Fidelio in Mailand

  • Sagitt meint:


    Vorab, Frau Gerlach, peinlich, wie immer, heute wieder besonders.
    Ansonsten?
    Barenboim machte mehr Tempo als Dramatik, der Schluss so hurtig, dass es klapperte, eine Gefahr, auf die der Sänger Vogt im Interview bereits hingewiesen hatte. Nebenbei waren diese Interviews fast nicht nur belanglos, sondern peinlich (was Barenboim zur Auswahl der Ouvertuere einfiel??!)
    Voigt war ein passender Florestan, eben einer, der nach 2 Jahren Haft geschwächt war (also nicht fett war und mit mächtiger Stimme sang).
    Die Leonore sagte mir nicht so zu, beim dramatischen Quartett und anschließenden Duo rhythmisch nicht ganz sattelfest.
    Die Inszenierung ihrer Rolle fand ich unangemessen, so distanziert, nachdem sie vorher ihr Leben riskiert hatte?
    Die Eröffnung der Skala Saison wurde mit Jubel gefeiert.
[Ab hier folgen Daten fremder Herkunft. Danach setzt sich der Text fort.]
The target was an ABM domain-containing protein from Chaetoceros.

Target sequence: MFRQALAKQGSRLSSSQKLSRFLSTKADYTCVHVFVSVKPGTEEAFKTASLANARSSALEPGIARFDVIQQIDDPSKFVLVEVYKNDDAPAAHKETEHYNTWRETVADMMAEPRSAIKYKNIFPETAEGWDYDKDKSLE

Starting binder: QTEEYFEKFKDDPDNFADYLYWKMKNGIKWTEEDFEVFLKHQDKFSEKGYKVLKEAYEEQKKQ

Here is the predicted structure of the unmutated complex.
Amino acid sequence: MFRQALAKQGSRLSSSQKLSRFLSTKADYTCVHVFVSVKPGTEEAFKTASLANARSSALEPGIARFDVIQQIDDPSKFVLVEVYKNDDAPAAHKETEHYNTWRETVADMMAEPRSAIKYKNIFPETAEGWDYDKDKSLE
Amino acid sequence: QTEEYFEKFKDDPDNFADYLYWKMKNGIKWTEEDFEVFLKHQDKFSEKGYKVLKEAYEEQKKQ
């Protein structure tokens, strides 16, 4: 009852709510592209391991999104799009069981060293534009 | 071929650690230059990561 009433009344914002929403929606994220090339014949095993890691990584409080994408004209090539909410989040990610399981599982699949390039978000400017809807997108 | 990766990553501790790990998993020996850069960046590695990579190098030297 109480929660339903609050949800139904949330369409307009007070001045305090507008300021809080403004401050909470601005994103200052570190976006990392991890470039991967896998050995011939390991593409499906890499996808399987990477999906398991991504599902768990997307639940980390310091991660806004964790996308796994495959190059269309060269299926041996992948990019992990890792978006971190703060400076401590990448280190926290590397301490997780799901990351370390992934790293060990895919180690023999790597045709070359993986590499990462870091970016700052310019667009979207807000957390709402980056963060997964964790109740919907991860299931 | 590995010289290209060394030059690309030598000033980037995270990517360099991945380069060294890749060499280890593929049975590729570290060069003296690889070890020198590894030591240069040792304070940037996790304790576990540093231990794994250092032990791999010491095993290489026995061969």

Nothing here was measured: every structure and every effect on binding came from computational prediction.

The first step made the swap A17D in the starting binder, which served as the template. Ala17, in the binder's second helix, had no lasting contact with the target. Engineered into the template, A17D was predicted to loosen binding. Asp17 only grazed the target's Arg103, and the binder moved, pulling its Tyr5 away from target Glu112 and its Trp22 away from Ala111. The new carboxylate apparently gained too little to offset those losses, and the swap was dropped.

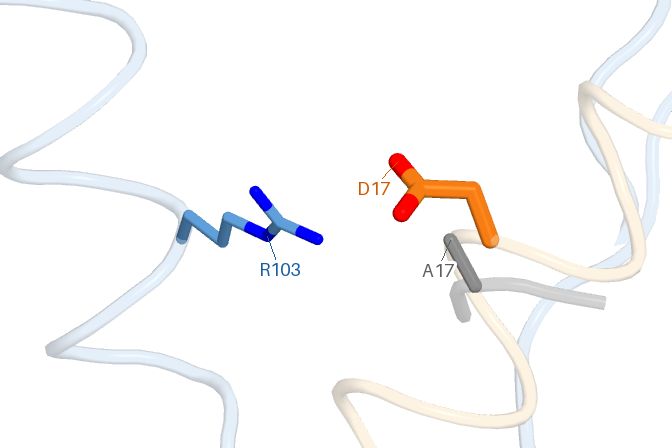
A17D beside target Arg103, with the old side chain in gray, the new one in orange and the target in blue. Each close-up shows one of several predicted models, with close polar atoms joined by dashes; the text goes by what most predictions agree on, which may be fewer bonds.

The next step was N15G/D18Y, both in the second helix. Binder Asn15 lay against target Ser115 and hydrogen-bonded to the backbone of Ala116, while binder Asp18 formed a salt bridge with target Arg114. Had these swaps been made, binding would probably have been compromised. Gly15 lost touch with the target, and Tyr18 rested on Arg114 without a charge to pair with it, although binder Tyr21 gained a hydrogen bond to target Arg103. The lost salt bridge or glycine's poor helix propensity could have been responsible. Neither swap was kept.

Die Wiedergabe war nicht maßstäblich. :untertauch:

  • Eine vergebene Chance - man hätte durchaus etwas daraus machen können (die Stimmen - mit einer Ausnahme - hätten es erlaubt).
    Aber so wurde wieder einmal scheußlich inszeniert und nur flott dirigiert. Und nicht zuletzt auch brav gejubelt!


    :no:

  • Rein sängerisch waren die wesentlichen Rollen nach meiner Ansicht gut besetzt. Zwar war die Handlung in dieser Inszenierung nicht direkt entstellt, so dass ich nicht von Verunstaltungstheater reden möchte, aber die Verlegung in die Moderne (Kostüme, Requisiten) um der lieben Mode willen wirkte auf mich teilweise sehr gekünstelt, nicht gekonnt. Das hat den Gesamteindruck erheblich abgeschwächt. Auch hier wieder das in modischen Inszenierungen übliche Phänomen: In dem Duett "O namenlose Freude" ist die Rede "Mein Mann/mein Weib an meiner Brust". Aber wo stehen die Liebenden? Der eine am rechten, der andere am linken Bühnenrand. Ist Liebe heute anders, speziell wenn man sich nach langer Trennung wiedergefunden hat?
    Was hätte man mit diesen Stimmen machen können, wenn man die Handlung in der Zeit belassen hätte, in der sie wirklich spielt! Leider wieder einmal verpasst.
    Auf den Applaus des Premierenpublikums (der aber auch wohl in erster Linie den sängerischen Leistungen, wohl kaum der Inszenierung geschuldet war) darf man ohnehin nicht viel geben, da die geladenen Gäste, die sich hier zeigen müssen, oft nicht unbedingt auch Kenner sind.
    Das Geschwätz Annettes höre ich mir ohnehin nicht mehr an. Ich habe den Ton erst eingeschaltet, als diese offensichtlich ausgeredet hatte. In der Pause habe ich mich außerhalb des Wohnzimmers mit anderen Arbeiten beschäftigt und nur ab und zu darauf geachtet, den Beginn des zweiten Aktes nicht zu verpassen. Beim Applaus konnte ich dann abschalten, bevor Anette wieder zu reden begann.


    Liebe Grüße
    Gerhard

    Regietheater ist die Menge der Inszenierungen von Leuten, die nicht Regie führen können. (Zitat Prof. Christian Lehmann)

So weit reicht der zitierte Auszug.